[Extracted data entries]
● ● ●

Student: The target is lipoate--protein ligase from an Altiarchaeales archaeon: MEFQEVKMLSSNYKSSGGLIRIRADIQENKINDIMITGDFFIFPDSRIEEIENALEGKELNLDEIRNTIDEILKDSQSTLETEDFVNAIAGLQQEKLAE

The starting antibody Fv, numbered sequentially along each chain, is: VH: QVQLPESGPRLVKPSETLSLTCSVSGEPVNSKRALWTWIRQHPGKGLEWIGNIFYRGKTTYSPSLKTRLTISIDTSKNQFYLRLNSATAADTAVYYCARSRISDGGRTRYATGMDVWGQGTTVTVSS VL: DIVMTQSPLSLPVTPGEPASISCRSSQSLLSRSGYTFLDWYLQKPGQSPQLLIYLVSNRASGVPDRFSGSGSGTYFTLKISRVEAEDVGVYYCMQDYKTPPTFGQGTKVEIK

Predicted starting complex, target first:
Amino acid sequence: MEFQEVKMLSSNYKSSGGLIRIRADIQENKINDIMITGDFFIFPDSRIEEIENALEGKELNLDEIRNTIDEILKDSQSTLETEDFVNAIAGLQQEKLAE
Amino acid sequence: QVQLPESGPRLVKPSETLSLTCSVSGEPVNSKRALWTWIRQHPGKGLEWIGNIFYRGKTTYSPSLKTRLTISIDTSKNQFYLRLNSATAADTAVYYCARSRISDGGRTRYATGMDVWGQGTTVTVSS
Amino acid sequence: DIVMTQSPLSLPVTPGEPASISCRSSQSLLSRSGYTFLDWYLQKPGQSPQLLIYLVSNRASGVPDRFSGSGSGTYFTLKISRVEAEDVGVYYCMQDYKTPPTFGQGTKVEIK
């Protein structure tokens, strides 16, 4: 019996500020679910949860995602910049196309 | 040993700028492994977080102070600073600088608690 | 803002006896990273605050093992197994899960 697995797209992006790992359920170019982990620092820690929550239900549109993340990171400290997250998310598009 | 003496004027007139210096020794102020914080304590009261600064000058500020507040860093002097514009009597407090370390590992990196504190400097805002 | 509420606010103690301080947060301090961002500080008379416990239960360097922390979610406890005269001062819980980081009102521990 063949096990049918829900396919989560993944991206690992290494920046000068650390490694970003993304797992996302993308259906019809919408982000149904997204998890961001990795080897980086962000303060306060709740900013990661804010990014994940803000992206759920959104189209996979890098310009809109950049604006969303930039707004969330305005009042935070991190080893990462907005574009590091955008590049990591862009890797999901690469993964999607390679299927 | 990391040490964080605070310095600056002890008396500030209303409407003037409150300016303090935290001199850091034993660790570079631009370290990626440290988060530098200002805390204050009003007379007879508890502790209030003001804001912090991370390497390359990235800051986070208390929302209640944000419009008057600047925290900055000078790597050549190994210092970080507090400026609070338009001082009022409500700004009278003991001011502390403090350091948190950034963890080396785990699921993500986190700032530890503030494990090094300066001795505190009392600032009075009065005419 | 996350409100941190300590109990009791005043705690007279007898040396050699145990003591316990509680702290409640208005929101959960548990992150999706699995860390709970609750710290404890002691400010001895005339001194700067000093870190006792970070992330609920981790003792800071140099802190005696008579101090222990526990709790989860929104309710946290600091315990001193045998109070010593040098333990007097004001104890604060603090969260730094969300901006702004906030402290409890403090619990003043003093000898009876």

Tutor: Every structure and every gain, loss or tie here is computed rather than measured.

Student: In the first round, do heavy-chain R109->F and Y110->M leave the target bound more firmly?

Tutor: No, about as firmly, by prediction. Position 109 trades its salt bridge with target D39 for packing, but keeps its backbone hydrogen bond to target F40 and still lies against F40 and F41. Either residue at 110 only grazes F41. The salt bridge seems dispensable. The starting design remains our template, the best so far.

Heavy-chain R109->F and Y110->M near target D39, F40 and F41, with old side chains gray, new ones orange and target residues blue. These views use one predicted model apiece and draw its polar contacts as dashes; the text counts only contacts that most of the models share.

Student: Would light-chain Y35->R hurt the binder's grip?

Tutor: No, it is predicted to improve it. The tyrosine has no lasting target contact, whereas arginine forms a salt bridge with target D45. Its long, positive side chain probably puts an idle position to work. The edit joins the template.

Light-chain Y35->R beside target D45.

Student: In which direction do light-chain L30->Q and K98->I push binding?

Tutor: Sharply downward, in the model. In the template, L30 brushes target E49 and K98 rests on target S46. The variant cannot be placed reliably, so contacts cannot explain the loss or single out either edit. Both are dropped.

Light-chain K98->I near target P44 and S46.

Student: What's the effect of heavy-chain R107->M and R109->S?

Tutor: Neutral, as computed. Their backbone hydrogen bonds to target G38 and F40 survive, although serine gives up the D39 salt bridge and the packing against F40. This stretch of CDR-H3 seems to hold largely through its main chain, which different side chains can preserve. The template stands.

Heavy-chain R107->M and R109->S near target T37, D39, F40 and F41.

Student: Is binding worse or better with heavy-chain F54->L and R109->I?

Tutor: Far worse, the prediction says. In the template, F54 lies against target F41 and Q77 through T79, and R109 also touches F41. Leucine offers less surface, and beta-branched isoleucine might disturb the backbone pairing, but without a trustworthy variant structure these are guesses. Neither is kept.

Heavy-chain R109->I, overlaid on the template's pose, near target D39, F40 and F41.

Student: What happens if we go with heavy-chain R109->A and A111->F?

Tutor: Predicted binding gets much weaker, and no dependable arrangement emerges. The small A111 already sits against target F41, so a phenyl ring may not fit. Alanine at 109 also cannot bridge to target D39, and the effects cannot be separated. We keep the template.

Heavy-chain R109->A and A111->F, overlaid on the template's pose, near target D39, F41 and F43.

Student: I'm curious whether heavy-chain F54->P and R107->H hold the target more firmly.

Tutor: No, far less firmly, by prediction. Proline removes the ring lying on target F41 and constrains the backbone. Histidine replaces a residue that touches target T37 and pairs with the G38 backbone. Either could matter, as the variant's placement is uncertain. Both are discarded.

● ● ●

◆ Problem to work on
Only those lines of the entries above that run from the line containing "Student: Would light-chain" to the line containing "Tutor: No, it", both included, should be transcribed exactly.

◆ Expected answer
Student: Would light-chain Y35->R hurt the binder's grip?

Tutor: No, it is predicted to improve it. The tyrosine has no lasting target contact, whereas arginine forms a salt bridge with target D45. Its long, positive side chain probably puts an idle position to work. The edit joins the template.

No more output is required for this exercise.